Monday, January 3, 2011

Check out the waves...

Okay, please forgive me for being so behind on posts.  I have no excuses to offer, except extreme laziness. 


We just wanted to post a couple of videos from North Shore, our favorite place on the island.  Apparently, it was everyone else's favorite place yesterday too.  It seemed like everyone was out to watch the more than 30 foot waves that took over the beach.  It was absolutely gorgeous and I know no video could actually do it justice.  What a sight!  I think J would have jumped in if we would have let him!


We love it here.  It is nice to know we are in the Lord's will and that we finally have a place to call home...for 3 years anyway!  More videos and blogging to come soon.


Love all of you!


...Okay, so apparently, at least for now, I am kidding about posting the video.  But you can still go check them out on my facebook page HERE.

I love my little man...

I love my little boy. That seems like such a silly and obvious statement, but it is so very true.

I love his smile. I love his laugh. I love his curious personality and sense of adventure. I love that he sits on my lap and reads the books that I fell in love with as a child, probably just to humor me. I love when he looks at me, with his super long lashes, and says, “Please, Mommy?” I love his luscious little lips that he seldom uses to give me kisses that haven’t been begged for. I love that when he hears a thud that he is not responsible for, that he comes running and yells, “Are you okay, Mommy?”…His genuine love and concern for others amazes me every day.

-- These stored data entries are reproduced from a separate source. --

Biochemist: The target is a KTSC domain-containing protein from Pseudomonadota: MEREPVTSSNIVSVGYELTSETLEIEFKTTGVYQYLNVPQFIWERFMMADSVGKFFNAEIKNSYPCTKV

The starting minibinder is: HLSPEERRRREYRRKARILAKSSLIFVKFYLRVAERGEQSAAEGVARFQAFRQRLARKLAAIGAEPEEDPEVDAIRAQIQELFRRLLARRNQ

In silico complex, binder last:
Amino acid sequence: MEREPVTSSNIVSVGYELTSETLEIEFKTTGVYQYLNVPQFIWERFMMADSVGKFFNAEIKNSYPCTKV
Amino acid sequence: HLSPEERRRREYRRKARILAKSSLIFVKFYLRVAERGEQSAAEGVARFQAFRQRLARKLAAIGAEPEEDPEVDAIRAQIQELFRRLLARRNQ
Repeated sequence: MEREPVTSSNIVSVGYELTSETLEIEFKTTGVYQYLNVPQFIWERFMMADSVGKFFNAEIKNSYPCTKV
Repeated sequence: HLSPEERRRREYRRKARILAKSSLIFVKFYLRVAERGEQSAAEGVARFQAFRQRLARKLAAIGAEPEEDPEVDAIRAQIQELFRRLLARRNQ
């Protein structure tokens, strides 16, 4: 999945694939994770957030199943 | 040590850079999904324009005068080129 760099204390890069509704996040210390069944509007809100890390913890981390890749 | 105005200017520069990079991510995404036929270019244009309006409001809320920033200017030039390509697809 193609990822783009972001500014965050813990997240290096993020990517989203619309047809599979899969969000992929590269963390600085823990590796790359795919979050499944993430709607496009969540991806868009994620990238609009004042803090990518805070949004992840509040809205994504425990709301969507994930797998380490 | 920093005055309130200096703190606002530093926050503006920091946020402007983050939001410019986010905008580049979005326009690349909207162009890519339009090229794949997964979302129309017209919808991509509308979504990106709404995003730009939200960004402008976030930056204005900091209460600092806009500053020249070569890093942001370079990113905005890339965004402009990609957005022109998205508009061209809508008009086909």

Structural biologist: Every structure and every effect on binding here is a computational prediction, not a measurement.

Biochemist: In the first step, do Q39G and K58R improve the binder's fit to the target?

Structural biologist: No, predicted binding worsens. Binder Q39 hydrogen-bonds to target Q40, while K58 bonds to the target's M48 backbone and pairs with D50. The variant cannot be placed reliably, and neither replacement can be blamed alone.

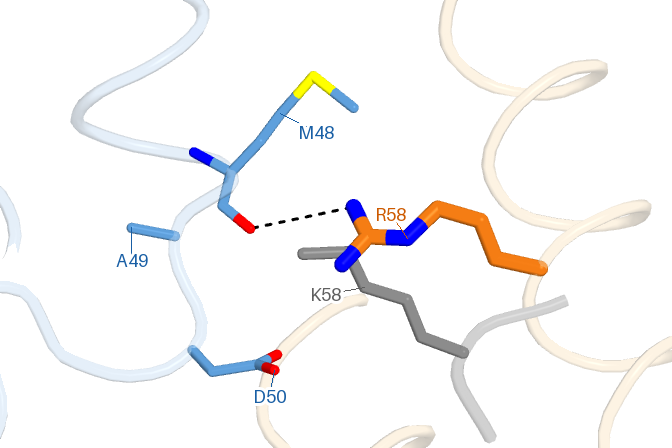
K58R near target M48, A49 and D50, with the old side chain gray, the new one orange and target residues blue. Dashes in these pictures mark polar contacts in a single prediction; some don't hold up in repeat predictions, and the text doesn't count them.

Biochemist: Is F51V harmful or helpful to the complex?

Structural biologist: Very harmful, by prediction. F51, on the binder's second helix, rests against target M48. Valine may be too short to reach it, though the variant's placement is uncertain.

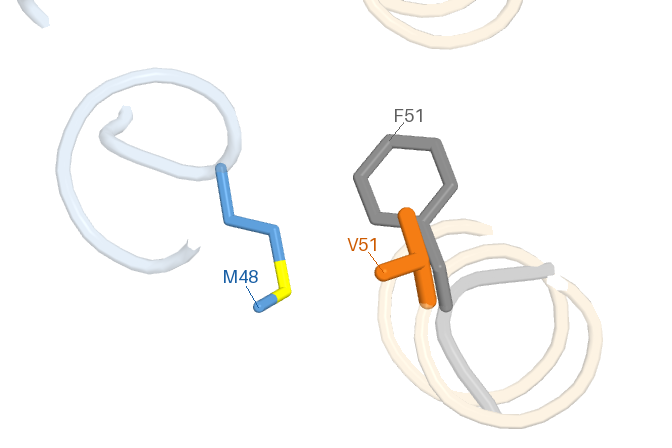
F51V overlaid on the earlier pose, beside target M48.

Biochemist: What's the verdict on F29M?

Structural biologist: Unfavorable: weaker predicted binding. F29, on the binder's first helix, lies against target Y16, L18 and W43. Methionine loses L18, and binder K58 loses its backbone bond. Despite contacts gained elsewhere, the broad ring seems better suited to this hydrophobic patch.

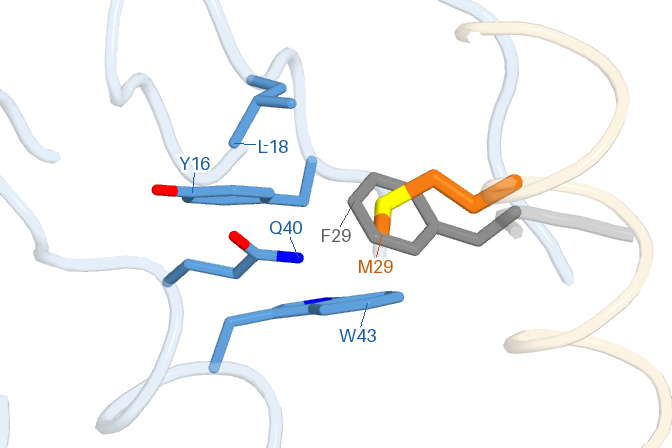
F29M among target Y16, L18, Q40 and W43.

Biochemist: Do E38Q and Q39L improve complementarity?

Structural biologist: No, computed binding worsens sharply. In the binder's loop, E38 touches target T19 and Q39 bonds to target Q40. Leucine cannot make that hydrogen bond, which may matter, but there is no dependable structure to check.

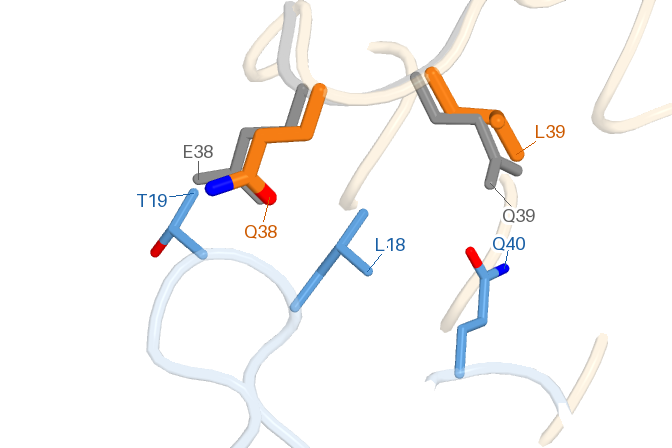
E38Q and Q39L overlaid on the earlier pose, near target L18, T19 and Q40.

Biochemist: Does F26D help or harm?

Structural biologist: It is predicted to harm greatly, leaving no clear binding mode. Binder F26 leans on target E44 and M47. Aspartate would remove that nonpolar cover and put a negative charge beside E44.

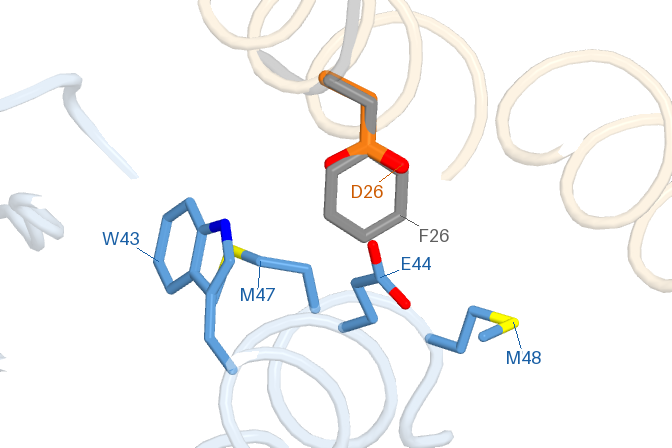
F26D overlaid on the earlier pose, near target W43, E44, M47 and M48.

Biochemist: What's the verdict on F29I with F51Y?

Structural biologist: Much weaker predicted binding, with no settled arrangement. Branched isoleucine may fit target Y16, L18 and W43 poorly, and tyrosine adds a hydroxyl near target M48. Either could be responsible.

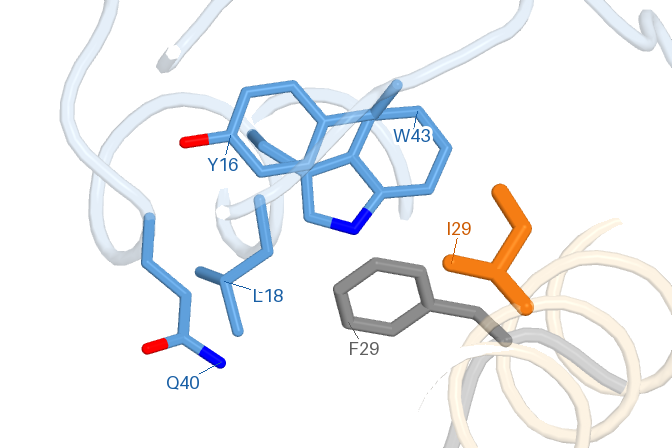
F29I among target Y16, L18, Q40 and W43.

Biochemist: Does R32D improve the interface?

He brings more joy to Bryan and I then could ever be imagined. I don’t think that there is anything that can prepare you to be a parent. There are so many challenges along the way (and he is only 2, we haven’t even hit the worst of it yet!), but the reward of watching him grow, learn, and explore each day is something that I am thankful for, beyond measure.

This evening, J seemed a little bit upset before bedtime. I still have no idea what was bothering him, but he seemed to need some extra attention. We read him his Bible story and another book. He seemed like he was going to go right to sleep, but screams soon were being echoed in the hallway after we had gone downstairs…I am all about letting kids “cry it out”, but this didn’t seem like that kind of night. I think J needed some extra reassurance that he could count on his parents to be there for him.

So I went upstairs again. Sigh.

When I went upstairs, I felt terrible that I had sighed. He just needed extra hugs and kisses, and someone to tell him it would be alright. He was so sweet…I am sure my pregnant belly was in his way, but he turned and clung to me for dear life. He was afraid that I would leave him again, so when I laid down next to him, he took his little arm and wrapped it around my neck and shoulder. Froggy in one arm and Mommy in the other. If I so much as moved, he grabbed me tighter to ensure that I would stay put.

I pray often for my little one, but tonight, while he held me, I felt the need to pray over him then and there. I cried quietly and prayed over this little man that the Lord has blessed me with. Not just that he would fall asleep, but that he would grow to be a man of God. A man of God that loved his family and would be an example of Christ to those he encountered. I prayed that he would come to know Christ at a young age. And then I took some time to pray for myself.

I feel so inadequate to do the job that I have before me this coming year. Bryan and J are two peas in a pod, and the thought of deployment seems a bit unbearable to think about right now…Maybe my hormones are getting the best of me…I want to be the best mother that I can be for J, and that was my prayer this evening. I prayed that the Lord would grant me the strength to be a rock for J, while his Daddy is doing an important job overseas. I prayed that I, too, would be an example of Christ to both J and his new sibling. And more than that, I prayed that I would please the Lord in doing so.

Our children need prayer and it is our responsibility as parents to offer petitions to the Lord for them. But don’t neglect that parents need prayer too. Parenting is a job that shouldn’t be done without the help of the Lord. Don’t for a second think that you can do it without Him; because that is the moment you have failed both the Lord and your children.

I still don’t feel ready, but maybe that is a good place to be…I only have God to rely on, and there is no better support than that.